Но эгоизм победил. И он же зашептал гадким голоском:
«Этого мало, Дэнни! Ей мало знать, что ты жив! Она должна узнать кое-что еще».
Я горько усмехнулся и прикрыл глаза.
«Ты действительно думаешь, что она не знает? Ты действительно веришь в это? ДА ВСЕ ЗНАЮТ! ВСЕ ЭТО ПОНЯЛИ!».
Непонятная злость рванула в груди, и я дернул подбородком.
Неважно. Плевать. Пусть знает. Пусть будет уверена в этом! Я должен признаться
Я быстро оглядел палату и заметил черный маркер на планшетке с какими-то бумагами. Обойдя кровать, я взял его и вернулся.
Время замерло, когда из-под узла маркера на боку картонного стаканчика начали появляться буквы. Одна за другой. Они складывались в слова, слова в предложения. И эти предложения даже на треть не выражали те чувства, что я носил в себе все эти месяцы.
Это было МОЕ признание. То, которое я уже произнес вслух, но услышала ли меня Хоуп? Поняла ли, что именно я сказал, прежде чем отключилась? Вряд ли.
Я поставил стаканчик, бросил маркер рядом и перевел взгляд на спину девушки. Прядь ее волос запуталась в завязках больничной рубашки, и я несмело протянул руку, чтобы убрать ее.
Хоуп вздохнула во сне, когда мои пальцы коснулись ее шеи. Я вдруг подумал, что на мои грубые, исцарапанные, грязные руки с забившейся под ногти землей на фоне ее бледной кожи и белого пододеяльника казались чем-то враждебным. Они не должны были касаться девушки. Словно я мог испачкать ее! Запятнать. И совсем не землей
Дыхание стало частым, поверхностным. В ушах гудела кровь. Я сжимал челюсти так сильно, что скрипели зубы. Виски ломило, но я был жив. Рядом с ней я дышал. Я думал. Я жил.

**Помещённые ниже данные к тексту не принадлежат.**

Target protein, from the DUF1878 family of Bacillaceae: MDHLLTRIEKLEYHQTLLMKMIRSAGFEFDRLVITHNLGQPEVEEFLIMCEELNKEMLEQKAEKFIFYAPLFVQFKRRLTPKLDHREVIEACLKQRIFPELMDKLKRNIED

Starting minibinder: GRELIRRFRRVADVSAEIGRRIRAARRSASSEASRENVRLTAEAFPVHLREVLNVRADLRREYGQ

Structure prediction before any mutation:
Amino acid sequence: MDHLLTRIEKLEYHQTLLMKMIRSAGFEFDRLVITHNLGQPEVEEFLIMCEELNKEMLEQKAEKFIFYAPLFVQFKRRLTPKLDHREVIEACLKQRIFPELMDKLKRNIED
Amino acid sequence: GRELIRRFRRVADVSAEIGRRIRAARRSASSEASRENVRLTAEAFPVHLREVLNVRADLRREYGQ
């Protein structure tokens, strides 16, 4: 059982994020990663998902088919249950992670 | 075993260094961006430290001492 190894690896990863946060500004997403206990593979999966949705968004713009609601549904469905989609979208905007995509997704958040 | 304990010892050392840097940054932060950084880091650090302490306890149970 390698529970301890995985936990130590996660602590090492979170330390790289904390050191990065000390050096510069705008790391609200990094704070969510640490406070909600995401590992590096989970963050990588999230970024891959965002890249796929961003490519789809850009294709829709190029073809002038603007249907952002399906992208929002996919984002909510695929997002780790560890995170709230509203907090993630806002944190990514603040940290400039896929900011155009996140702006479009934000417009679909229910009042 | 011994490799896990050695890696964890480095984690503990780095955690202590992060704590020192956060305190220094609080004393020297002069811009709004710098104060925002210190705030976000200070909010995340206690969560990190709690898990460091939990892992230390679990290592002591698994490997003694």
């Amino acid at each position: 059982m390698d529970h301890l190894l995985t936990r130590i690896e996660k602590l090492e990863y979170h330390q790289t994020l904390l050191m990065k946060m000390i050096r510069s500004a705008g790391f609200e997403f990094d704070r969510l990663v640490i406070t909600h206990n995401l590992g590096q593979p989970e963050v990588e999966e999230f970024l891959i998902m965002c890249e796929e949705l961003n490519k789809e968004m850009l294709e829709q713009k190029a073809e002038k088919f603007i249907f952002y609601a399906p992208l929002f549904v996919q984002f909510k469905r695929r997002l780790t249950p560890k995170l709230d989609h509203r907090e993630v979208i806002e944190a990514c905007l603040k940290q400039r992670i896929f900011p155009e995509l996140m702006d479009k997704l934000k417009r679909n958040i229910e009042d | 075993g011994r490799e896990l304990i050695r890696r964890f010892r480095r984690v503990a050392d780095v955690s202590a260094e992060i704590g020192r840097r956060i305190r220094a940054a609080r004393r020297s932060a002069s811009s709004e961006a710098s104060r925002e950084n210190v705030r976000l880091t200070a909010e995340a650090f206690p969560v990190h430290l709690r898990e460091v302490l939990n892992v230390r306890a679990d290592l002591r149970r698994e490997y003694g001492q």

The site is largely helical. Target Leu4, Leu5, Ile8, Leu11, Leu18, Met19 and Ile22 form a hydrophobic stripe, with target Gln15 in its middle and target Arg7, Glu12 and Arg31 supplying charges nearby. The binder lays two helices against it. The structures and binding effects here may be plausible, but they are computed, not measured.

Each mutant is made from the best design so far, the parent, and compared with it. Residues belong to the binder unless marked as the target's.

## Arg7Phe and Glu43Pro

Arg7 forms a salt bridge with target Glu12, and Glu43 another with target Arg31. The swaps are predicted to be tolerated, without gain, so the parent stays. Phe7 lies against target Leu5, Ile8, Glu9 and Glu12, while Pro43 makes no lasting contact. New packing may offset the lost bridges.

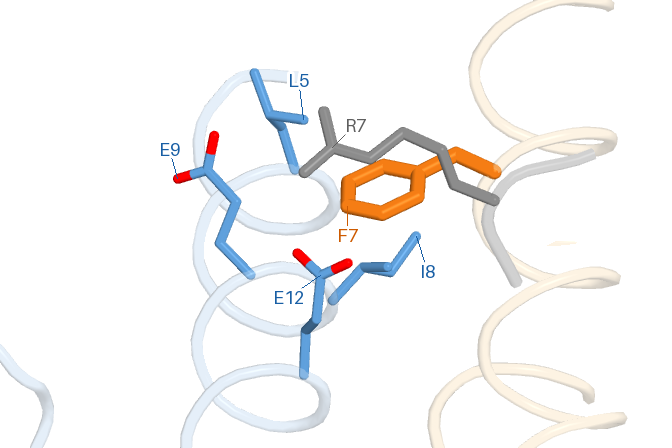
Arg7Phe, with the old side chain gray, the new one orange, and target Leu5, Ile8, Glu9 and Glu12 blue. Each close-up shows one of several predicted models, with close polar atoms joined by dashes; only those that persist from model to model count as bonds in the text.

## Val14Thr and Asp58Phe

Не в силах унять дрожь в руках, я несмело коснулся локтя Хоуп. Кожа теплая, нежная
Как ты, детка? Надеюсь, в порядке? Вы обе.
Я провел пальцами по руке девушки и осторожно обхватил запястье, слушая приборы. Они пищали ровно, спокойно.
Хоуп спала, не зная, кто наведался к ней в гости.
Горечь заполнила рот.
Детка, мне так жаль, что тебе пришлось пройти через все это. Я тоже виноват в этом, Хоуп. Прости меня!
Поддавшись порыву и чувствуя себя лишним, ненужным и неуместным, я осторожно улегся на больничную кровать, прижимаясь к слабому телу с самым сильным духом, который я когда-либо встречал.
Стоило теплу Хоуп проникнуть в мою грудь, усталость навалилась с новой силой. Веки стали тяжелыми, неподъемными. Я с тоской подумал про запертую дверь и людей, могущих войти в палату в любой момент.
Но судьба была на моей стороне. Видимо, я заслужил несколько минут блаженного покоя за ее непрекращающиеся удары.
Я прикрыл глаза и открыл все шлюзы, позволяя боли оглушить меня, позволяя ей ослепить меня. Я прижимался лбом к затылку Хоуп и шумно дышал в ее шею. И вместе с воздухом наружу выходили все переживания последних месяцев, все страхи последних дней, весь ужас последних часов. Вся боль, которая черным дымом клубилась между ребер и мешала дышать.